依山路而上,傍溪而行,远处纵横交错险峻嶙峋的群山在夕阳下由翠绿变成了青灰。
山路渐宽,溪水渐缓,风儿的气息却愈加浓郁。
因为鲜花就开在山坡上,五色缤纷的鲜花,静悄悄地拥抱着一户人家。
小桥、流水,这小小的人家就在流水前,山坡旁。
高立已停了下来,停在山坡旁。
家,就在眼前。
心心念念的人,就在家里。
漂泊在江湖的浪子,是否也会有近乡情怯的感觉?
他停足不前,是否害怕面对自己连想都不敢想的事实?
但是,人便如同溪水一般,纵然有淤泥堵塞一时,但溪水总是要流动的,人也如此。
所以,高立终究迈开了脚步。
院子小而精致,院内种满了花,可见这家主人对花的喜爱。
路小佳随着高立和小武走进了院子。
纵使盛开的鲜花极其艳丽,但路小佳第一眼看到的却不是花,而是一个人。
一个白发苍苍、身材魁伟高大的老人。
他正在劈柴。
路小佳看过的劈柴人虽然不多,却也不少。但面前这一个,绝对是她所见到最为特别的一个。
他只有一只手。
但他使斧头的架势却比双手健全的人更灵敏,也更有力。
他劈的仿佛不是木头,而是活生生的人;他手中的斧头好似不是普通的劈柴斧,而是精铁铸成饮血无数的神斧。
这是一个使斧头的高手。
但这样一位高手,却在看见高立之后,突然跪下去,就像奴才看见了主人那么样跪下去。
他一言不发,高立也没有说一个字,只是拍了拍他的肩,两个人就像是在扮演一出无声的哑剧,只可惜唯有剧中二人才知道剧中的含意。

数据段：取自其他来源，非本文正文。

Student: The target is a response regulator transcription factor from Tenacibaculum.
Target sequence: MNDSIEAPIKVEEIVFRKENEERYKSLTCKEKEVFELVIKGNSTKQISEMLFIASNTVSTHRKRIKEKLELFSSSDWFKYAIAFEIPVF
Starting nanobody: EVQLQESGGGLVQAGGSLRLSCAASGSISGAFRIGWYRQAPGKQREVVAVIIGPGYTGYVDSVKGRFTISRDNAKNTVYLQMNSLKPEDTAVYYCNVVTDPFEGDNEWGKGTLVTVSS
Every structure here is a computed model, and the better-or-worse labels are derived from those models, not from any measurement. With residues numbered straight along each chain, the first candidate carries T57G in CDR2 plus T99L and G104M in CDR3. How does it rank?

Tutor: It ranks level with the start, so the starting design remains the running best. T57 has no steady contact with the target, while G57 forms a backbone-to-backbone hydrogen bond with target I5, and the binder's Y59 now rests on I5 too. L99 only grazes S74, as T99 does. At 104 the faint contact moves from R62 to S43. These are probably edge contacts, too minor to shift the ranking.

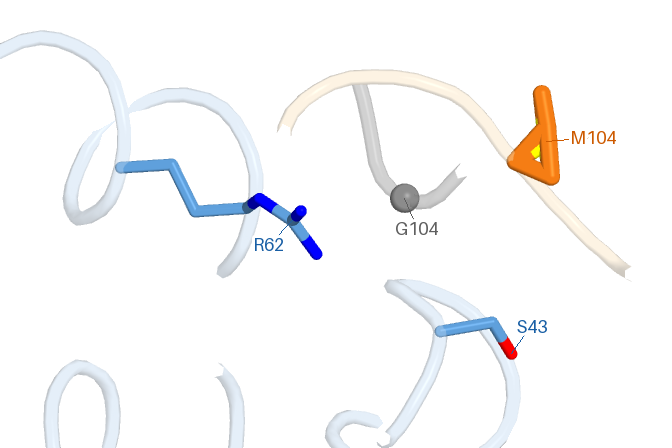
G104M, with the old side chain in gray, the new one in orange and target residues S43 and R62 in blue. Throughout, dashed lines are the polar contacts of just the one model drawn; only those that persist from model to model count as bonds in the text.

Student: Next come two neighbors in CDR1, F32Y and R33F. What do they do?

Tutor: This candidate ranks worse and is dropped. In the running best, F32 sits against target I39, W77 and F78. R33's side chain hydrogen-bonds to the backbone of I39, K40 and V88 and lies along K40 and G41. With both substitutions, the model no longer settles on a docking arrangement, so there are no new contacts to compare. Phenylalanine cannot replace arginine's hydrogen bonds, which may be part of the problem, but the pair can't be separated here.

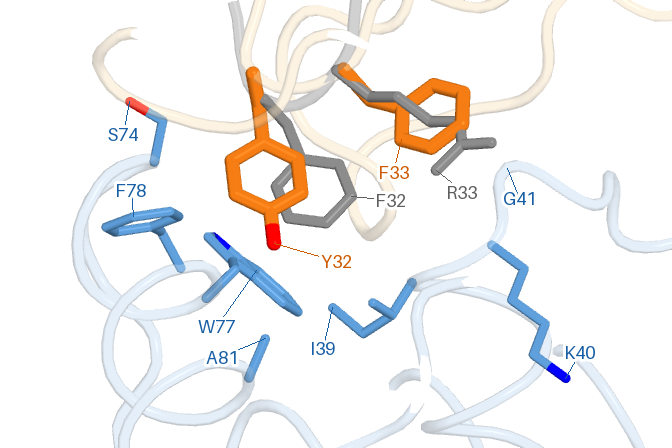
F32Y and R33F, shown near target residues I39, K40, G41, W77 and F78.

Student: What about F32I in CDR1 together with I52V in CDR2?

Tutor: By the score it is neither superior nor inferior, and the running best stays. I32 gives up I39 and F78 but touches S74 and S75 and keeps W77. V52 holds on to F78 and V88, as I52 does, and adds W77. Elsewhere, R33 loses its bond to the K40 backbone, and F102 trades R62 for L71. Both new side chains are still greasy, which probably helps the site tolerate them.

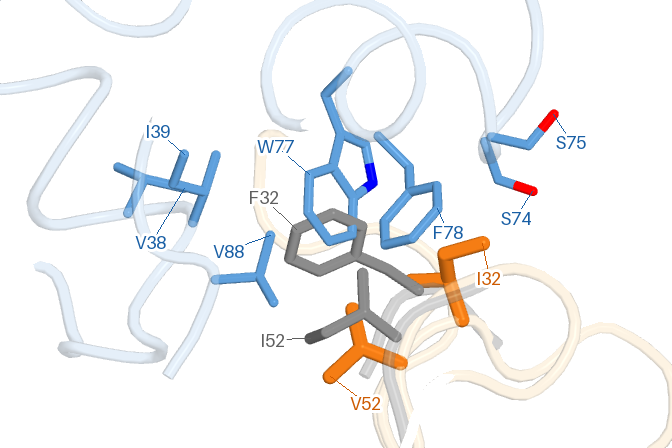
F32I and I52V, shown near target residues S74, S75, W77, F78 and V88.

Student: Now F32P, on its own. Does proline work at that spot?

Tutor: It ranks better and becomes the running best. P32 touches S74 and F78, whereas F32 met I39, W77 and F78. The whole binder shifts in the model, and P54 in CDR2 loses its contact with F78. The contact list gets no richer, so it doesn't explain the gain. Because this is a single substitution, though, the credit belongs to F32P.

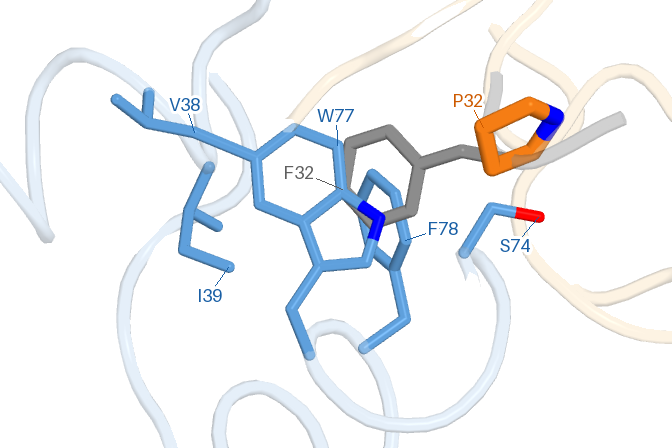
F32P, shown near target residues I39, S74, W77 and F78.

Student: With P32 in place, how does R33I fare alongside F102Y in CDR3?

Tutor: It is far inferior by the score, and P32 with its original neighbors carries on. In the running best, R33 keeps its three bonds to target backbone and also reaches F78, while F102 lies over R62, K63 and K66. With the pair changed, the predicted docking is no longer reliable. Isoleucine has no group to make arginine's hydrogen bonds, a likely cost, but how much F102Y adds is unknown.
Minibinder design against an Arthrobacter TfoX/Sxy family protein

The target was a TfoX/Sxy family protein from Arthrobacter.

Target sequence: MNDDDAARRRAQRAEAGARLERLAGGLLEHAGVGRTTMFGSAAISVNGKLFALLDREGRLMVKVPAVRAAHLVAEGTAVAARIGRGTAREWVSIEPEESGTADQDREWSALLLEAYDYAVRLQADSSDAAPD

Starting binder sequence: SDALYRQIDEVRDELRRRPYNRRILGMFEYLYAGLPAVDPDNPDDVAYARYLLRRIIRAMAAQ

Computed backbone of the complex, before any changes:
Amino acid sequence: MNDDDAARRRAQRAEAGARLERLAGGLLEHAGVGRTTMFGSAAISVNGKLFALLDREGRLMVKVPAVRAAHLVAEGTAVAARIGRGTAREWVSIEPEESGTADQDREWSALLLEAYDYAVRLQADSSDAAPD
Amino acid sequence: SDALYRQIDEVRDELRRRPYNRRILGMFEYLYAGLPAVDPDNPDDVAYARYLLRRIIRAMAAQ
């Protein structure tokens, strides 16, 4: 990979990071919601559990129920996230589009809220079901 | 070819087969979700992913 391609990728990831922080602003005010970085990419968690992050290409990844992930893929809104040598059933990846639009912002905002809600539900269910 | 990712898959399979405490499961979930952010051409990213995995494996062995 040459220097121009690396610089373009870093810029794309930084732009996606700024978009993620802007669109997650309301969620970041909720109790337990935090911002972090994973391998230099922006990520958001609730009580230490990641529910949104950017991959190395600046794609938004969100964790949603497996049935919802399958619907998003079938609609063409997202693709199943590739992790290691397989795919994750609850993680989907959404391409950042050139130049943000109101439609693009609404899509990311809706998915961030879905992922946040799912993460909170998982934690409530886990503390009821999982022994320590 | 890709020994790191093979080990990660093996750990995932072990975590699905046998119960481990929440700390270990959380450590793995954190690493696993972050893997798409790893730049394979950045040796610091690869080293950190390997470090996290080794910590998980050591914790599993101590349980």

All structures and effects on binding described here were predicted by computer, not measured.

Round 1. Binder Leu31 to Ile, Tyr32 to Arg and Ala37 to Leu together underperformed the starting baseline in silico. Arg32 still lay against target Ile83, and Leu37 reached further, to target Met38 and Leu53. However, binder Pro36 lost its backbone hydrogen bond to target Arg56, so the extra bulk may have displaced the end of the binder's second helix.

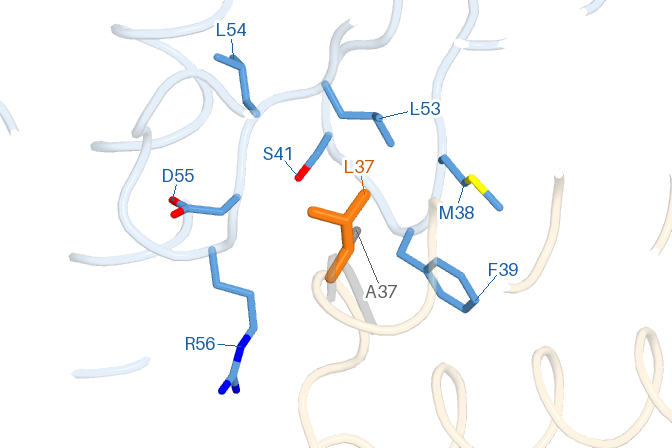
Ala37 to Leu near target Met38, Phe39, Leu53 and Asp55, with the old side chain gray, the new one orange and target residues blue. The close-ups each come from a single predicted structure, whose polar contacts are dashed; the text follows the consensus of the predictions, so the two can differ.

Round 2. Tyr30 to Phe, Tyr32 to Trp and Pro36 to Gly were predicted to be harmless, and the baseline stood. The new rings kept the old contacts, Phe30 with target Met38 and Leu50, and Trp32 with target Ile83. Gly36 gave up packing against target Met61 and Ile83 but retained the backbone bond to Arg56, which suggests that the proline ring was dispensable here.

路小佳和小武面面相觑,只能呆呆的站在原地,幸好就在这时,屋子里传出了声音。
是温柔而妩媚的声音,是少女的声音。
双双。
她在屋子里柔声轻哼:“我知道一定是你回来,我知道。”
只听声音,便可感受她的欢喜与柔情,这是任何一个男人都无法抵挡的。
高立听到了这声音,眼睛里也立刻露出一种无法描述的柔情和欢喜。
而那老人不知何时又开始劈柴,“咔嚓”一声,一块柴又被劈成两半。
双双并没有出来。
所以高立便进了屋子,小武好似着了迷,也跟了进去。
路小佳没有进去。
她轻点脚尖,身子便如同燕子一般轻盈地落到了屋顶上。
此时余晖更盛,夕阳如血,将整片天空笼罩起了一层红霞。
路小佳一手遮挡夕阳,一手轻抚腰间剑器,借着黄昏的余晖,仔细观察地势。
此地颇为平坦,多为低矮的灌木和花丛,尚无遮人耳目的参天大树。
来去只得沿山路而行,放眼望去,方圆三里内,再无其他人家。
路小佳将佩剑横于胸前,坐在房脊之上,心中暗暗思量。
这本是桃花源仙境一般的住处,但如今身陷险境,却进不可攻,退不可守,实在尴尬得紧。
此处若是强敌来犯,他们一望便知,但若想不战而逃,却只有死路一条。
路小佳是个十分惜命的杀手。
她虽然喜欢杀人,却十分不喜欢别人杀她。
更何况对手是一个人数和实力未知的杀手组织。
青龙会。
路小佳想到这个名字,竟觉得背后一紧。
难道这小小的江湖,竟真的容得下青龙会这传说般的庞然大物?
路小佳已生悔意。
倘若那晚杀完人便走,虽行囊空空,但只需在城内随意挑选一个富贵人家做回梁上君子,足够她逍遥一阵。
如今却被一万两的生意蒙了双眼,实在不该。
不过高立和小武二人武功身法皆不弱于她,小武剑法灵动好似出自名家,遭遇“七月十五”两次袭击,总是有惊无险。
而且高立家仆似乎是一个使斧的高手......
不知过了多久,夜已悄然降临,风中带着香气。
不是花香,而是饭香。
犹在天人交战的路小佳才觉得腹内空空,实在需要美美地吃上一顿。
屋内已点起烛光,一张八仙桌立在客厅里。
桌子上自然都是香气扑鼻的美食,虽然没有酒,但小武已将头埋进碗里,好似一只饕餮在狼吞虎咽。
高立也在桌旁,在夹菜。
但他夹的菜却不是放进自己的嘴里,而是一个女人的嘴里。
这个女人自然是双双。
因为路小佳已听出她的声音。
这本是一个温馨的画面,但在路小佳看来,却十分古怪。
因为这个可以令高立不惜为她牺牲一切的美人,不但是个发育不全的畸形儿,而且还是个瞎子。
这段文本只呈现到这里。